Евдокия Дмитриевна вняла мольбам монахов-изографов и попыталась смягчить заболевшую душу сына — да, она не считала Василия жестоким, но находила глубоко несчастливым и нездоровым.
Как всякая честная вдова, как вообще всякая женская личность Руси того времени, по смыслу своего общественного положения была Евдокия Дмитриевна постницей и пустынницей, хотя и не жила в монастыре. Терем ее после смерти мужа стал кельей черницы, и в черничестве заключался смысл ее существования, ее истинное призвание. Она ходила пешком к Сергиевой Троице, долгие часы проводила в Переяславле у гроба преподобного Никиты и у честных его вериг, молила всех святых и угодников быть благонадежными ее ходатаями к Богу.

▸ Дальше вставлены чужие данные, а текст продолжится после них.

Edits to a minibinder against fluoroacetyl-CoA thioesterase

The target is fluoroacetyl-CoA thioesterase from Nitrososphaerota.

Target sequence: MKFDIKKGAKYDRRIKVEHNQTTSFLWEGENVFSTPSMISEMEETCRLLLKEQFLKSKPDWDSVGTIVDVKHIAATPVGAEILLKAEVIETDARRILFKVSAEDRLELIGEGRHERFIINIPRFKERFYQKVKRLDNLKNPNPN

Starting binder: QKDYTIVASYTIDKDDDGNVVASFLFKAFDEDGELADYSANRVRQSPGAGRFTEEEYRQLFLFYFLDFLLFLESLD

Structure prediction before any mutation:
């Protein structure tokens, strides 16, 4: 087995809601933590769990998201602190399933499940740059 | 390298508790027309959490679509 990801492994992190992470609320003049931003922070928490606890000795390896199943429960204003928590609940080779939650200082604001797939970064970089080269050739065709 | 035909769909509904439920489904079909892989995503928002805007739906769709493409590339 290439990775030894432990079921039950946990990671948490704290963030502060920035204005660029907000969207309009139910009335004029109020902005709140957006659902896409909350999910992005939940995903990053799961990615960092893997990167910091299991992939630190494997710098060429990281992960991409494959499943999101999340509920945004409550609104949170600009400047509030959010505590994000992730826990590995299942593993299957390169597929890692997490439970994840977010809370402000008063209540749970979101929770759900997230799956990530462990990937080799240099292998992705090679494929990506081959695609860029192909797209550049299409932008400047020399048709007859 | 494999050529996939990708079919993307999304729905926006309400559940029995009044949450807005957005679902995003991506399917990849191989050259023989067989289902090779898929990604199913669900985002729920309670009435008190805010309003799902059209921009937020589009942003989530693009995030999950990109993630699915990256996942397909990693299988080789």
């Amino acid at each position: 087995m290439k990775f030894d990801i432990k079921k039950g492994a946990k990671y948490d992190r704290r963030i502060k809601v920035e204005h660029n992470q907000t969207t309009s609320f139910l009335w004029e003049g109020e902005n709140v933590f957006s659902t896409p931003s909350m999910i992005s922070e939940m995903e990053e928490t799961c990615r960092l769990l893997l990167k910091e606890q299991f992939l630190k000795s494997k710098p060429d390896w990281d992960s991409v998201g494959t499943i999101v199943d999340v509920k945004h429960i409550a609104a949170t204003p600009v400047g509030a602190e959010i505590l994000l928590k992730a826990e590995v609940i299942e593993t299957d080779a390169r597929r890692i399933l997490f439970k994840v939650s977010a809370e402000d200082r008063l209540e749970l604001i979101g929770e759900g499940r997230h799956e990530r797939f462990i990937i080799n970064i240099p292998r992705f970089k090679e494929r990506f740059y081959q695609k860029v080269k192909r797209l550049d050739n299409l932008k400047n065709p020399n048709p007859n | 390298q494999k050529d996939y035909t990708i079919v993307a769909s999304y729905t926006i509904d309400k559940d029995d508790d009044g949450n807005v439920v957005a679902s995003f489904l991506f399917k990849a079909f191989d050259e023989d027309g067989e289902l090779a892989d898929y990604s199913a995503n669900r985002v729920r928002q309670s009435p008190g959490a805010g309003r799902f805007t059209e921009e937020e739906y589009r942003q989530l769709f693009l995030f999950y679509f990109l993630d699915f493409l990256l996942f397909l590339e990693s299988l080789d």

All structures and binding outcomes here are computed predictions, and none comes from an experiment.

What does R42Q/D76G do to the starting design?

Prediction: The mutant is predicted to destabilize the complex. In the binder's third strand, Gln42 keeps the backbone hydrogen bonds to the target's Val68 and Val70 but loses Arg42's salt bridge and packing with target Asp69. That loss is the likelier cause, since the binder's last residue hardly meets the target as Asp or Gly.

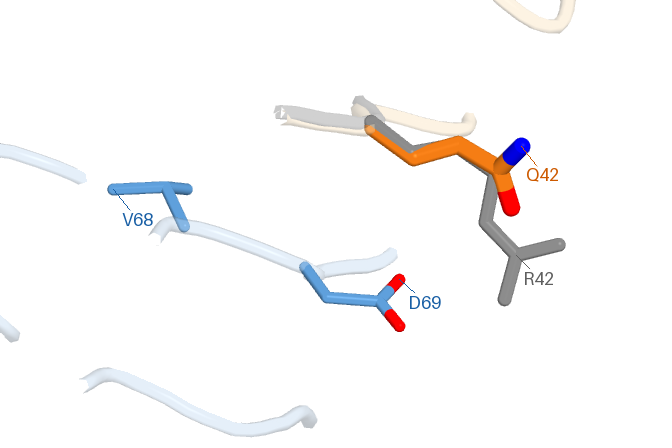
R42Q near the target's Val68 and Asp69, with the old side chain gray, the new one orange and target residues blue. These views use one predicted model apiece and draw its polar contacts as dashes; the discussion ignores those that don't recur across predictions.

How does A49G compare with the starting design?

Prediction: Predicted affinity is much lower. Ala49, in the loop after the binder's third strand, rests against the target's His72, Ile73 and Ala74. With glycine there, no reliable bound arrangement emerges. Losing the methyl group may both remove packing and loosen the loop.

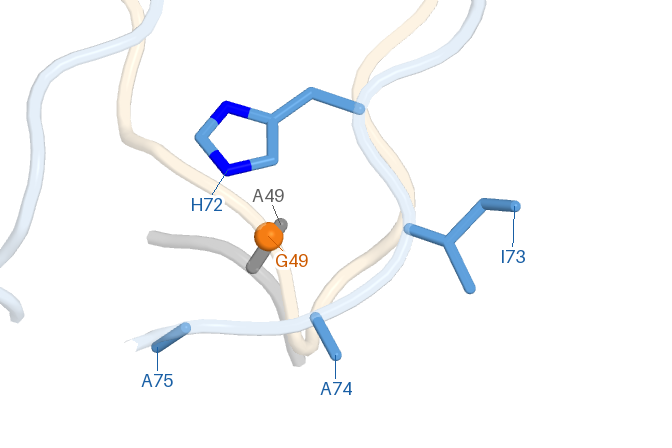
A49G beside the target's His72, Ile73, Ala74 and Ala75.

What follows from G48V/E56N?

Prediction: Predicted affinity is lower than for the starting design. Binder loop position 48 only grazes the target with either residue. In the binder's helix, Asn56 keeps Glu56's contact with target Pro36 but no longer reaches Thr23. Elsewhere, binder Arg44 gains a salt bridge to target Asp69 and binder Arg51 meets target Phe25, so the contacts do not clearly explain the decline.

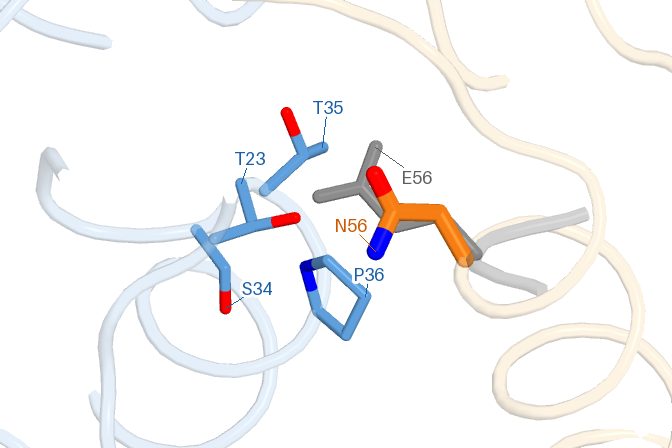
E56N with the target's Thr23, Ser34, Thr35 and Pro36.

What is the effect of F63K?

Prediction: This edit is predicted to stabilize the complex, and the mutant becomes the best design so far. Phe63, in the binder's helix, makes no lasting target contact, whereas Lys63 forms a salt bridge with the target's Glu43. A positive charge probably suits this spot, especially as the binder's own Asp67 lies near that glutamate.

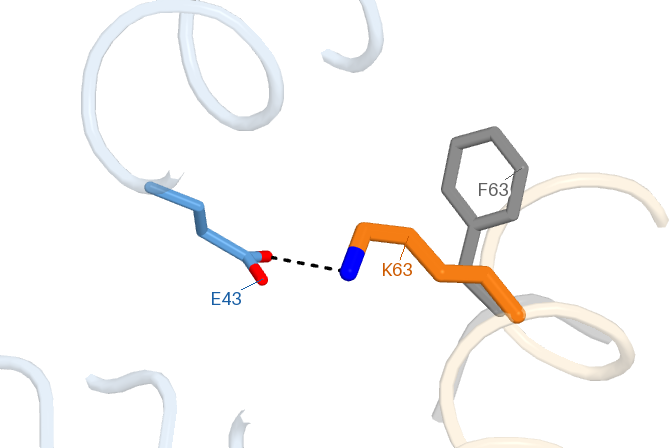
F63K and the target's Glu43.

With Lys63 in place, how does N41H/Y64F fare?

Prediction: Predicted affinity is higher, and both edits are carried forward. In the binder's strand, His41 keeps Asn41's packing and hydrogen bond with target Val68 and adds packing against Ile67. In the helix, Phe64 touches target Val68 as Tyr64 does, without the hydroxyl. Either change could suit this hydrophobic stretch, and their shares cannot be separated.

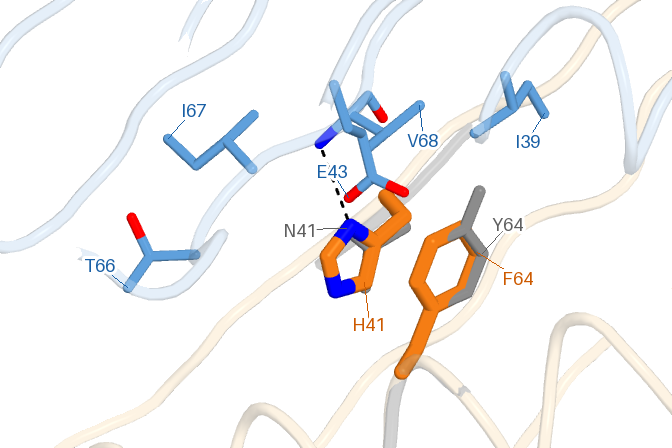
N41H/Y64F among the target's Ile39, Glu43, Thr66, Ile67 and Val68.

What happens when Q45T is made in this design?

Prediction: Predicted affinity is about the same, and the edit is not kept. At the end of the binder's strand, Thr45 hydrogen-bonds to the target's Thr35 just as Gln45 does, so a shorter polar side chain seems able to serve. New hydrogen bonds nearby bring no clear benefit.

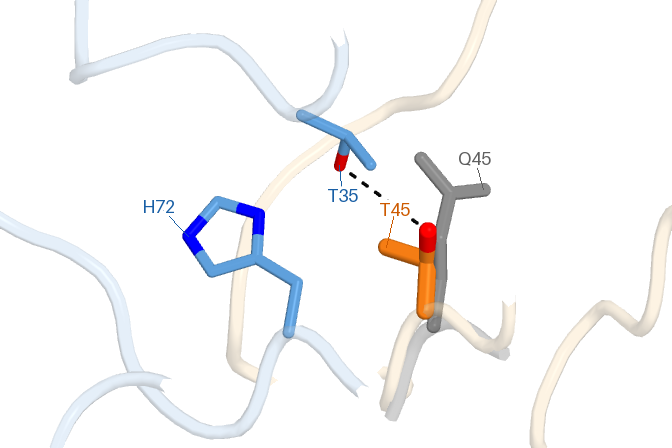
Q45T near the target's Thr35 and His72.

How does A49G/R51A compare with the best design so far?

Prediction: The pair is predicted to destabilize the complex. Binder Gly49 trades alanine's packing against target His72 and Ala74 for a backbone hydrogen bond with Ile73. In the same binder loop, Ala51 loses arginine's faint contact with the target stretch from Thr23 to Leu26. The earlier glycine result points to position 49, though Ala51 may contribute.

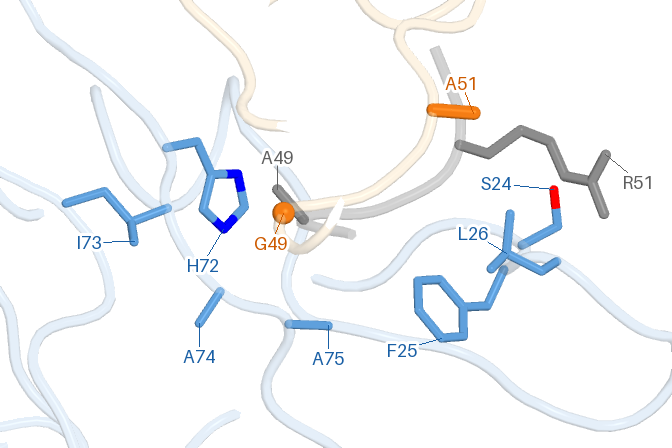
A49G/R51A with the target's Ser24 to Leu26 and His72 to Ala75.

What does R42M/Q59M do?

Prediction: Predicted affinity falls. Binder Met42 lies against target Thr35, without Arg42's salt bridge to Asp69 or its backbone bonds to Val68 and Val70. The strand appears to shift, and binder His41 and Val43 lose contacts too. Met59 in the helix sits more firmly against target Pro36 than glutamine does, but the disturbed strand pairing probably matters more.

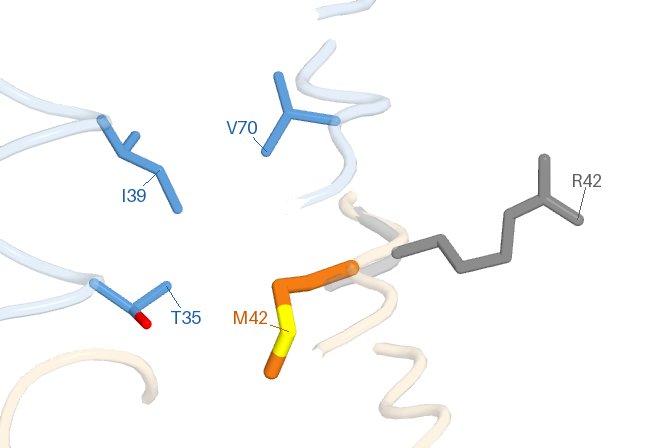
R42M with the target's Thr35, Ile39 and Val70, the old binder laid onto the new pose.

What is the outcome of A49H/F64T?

Сначала незабвенный образ мужа был предметом ее истовых заклинаний, а потом все больше скорби и заботы стал вызывать старший сын, первенец ее Василий. Не материнскую радость от успехов и благополучия его вызывал он, но постоянные и крепнущие тревожные предчувствия. И ни лучика надежды не просверкивало: она слишком ясно видела, что в этом неустроенном, озлобленном завистью и застарелой враждебностью мире нельзя ждать успокоения. Когда в набережных сенях, где стоял княжеский престол, Василий принимал иноземных посланников или давал в средней горнице пир в честь дорогого гостя, она не могла сдержать слез — сначала были они от радости и гордости за сына, а потом от сознания быстротечности и зыбкости этого благополучия, от сознания, что безопасности нет и не может быть в этом страшном житейском море предательств, мести, коварства, что не наступит никогда время простых, обыденных забот, время благоденствия и неубывающей радости. Нет, лишь новые семена вражды и раздора приносятся в Москву отовсюду, семена эти дают все более сильные побеги в юном, неокрепшем сердце Василия. Вот и эти ужасные казни…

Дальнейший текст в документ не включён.